Seminar: Risk Related Brain Regions Detection and Individual Risk Classification with 3D Image FPCA

Date&Time
2016, March 9 (Wednesday) 10:30-11:30

Admission Free,No Booking Necessary

Place
統計数理研究所 会議室3 (2階)
/ 2F Meeting Room3 @ The Institute of Statistical Mathematics
区切り線
Speaker
Ying Chen (National University of Singapore, Singapore)
Title
Risk Related Brain Regions Detection and Individual Risk
Classification with 3D Image FPCA
Abstract
Understanding how people make decisions among risky choices has attracted much attention of researchers in economics, psychology, and neuroscience. While economists try to evaluate individual's risk preference through mathematical modeling, neuroscientists answer the question by exploring the neural activities in brain. We propose a novel model-free method, 3-dimensional image functional principal component analysis (3DIF), to provide a connection between active risk related brain region detection and individual's risk preference. The 3DIF methodology is directly applicable to 3D image data without artificial vectorization or mapping and simultaneously guarantees the contiguity of risk related brain regions rather than discrete voxels. Simulation study evidences an accurate and reasonable region detection using the 3DIF method.

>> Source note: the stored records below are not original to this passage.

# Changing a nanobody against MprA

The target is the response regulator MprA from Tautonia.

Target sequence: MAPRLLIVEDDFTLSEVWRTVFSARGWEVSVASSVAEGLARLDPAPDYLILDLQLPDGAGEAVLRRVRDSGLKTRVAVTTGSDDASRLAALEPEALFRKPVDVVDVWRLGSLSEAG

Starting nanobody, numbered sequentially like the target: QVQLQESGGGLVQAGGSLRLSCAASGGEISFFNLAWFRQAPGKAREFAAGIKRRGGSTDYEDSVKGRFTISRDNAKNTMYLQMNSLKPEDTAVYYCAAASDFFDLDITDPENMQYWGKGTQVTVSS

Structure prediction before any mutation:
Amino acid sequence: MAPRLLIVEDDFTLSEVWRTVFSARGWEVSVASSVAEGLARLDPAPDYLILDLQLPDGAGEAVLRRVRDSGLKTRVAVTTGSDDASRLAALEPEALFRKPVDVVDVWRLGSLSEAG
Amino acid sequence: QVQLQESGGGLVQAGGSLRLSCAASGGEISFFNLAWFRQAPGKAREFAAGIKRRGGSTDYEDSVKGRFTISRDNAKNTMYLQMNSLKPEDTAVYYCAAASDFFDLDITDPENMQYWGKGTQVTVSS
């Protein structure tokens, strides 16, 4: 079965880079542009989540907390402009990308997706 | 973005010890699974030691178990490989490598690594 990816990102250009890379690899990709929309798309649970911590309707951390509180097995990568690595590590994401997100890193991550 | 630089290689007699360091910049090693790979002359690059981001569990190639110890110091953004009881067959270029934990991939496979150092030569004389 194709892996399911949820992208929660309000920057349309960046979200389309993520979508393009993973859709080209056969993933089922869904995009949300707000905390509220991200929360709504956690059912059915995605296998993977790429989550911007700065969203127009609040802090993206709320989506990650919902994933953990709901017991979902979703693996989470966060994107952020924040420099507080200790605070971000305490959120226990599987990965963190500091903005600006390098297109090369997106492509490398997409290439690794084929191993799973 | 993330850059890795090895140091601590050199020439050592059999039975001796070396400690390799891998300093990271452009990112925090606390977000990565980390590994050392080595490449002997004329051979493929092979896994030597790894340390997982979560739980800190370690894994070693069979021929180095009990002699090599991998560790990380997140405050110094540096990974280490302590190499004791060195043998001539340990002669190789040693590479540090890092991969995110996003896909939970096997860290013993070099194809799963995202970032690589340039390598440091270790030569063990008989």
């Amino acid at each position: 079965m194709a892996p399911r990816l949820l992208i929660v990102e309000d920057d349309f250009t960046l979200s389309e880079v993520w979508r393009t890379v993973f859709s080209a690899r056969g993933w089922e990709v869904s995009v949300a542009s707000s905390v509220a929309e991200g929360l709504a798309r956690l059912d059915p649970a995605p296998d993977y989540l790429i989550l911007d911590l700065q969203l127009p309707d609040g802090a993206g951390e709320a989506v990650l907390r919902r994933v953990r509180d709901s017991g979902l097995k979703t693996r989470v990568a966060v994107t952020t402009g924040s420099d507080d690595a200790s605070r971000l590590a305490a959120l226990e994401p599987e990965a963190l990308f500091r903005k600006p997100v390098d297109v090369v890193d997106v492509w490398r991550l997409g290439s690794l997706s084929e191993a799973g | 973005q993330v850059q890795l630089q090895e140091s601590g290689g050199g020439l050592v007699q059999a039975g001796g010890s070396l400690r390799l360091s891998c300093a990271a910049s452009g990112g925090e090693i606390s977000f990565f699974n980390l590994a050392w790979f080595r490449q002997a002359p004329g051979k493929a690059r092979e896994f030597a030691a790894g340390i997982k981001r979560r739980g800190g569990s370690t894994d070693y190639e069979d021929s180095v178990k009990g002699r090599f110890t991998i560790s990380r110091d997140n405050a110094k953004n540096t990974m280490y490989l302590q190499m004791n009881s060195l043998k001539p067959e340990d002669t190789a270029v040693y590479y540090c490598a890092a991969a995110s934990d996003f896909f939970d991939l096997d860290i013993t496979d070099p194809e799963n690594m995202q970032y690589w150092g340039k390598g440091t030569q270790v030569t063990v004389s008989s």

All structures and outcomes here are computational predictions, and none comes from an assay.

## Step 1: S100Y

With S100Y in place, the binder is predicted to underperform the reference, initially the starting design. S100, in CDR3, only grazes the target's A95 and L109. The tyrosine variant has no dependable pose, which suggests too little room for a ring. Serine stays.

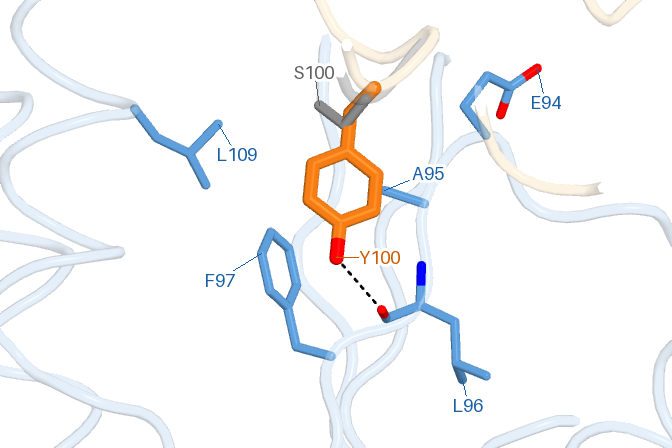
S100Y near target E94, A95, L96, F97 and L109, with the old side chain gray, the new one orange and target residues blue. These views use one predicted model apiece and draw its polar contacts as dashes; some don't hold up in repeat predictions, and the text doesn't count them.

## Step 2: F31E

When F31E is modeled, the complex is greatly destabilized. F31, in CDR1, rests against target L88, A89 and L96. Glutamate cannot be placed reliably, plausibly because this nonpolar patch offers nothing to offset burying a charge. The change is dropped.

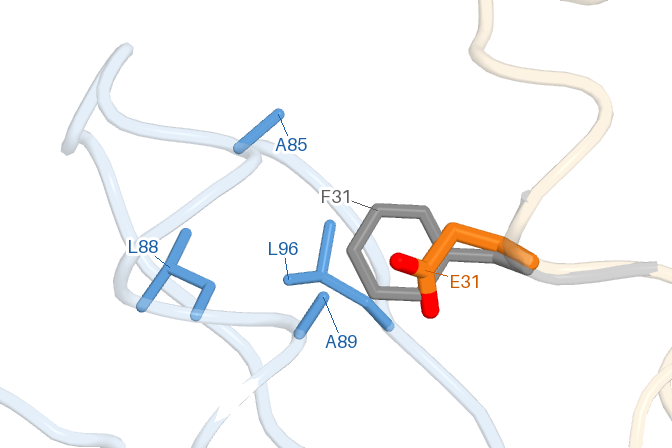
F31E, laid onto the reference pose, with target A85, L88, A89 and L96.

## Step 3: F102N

In real data analysis, 5 important risk related brain regions are detected, including parietal cortex (PC), ventrolateral prefrontal cortex (VLPFC), lateral orbifrontal cortex (lOFC), anterior insula (aINS) and dorsolateral prefrontal cortex (DLPFC), while the alternative methods only identify limited risk related regions. Moreover, the 3DIF method is useful for extraction of subjective specific signature scores that carry explanatory power for individual's risk attitude. In particular, the 3DIF method perfectly classifies both strongly and weakly risk averse subjects for in-sample analysis. In out-of-sample experiment, it achieves 73-88% overall accuracy, among which 90-100% strongly risk averse subjects and 49-71% for weakly risk averse subjects are correctly classified with leave-k-out cross validations.
This is a joint work with Wolfgang Karl Haerdle, Qiang He and Piotr Majer.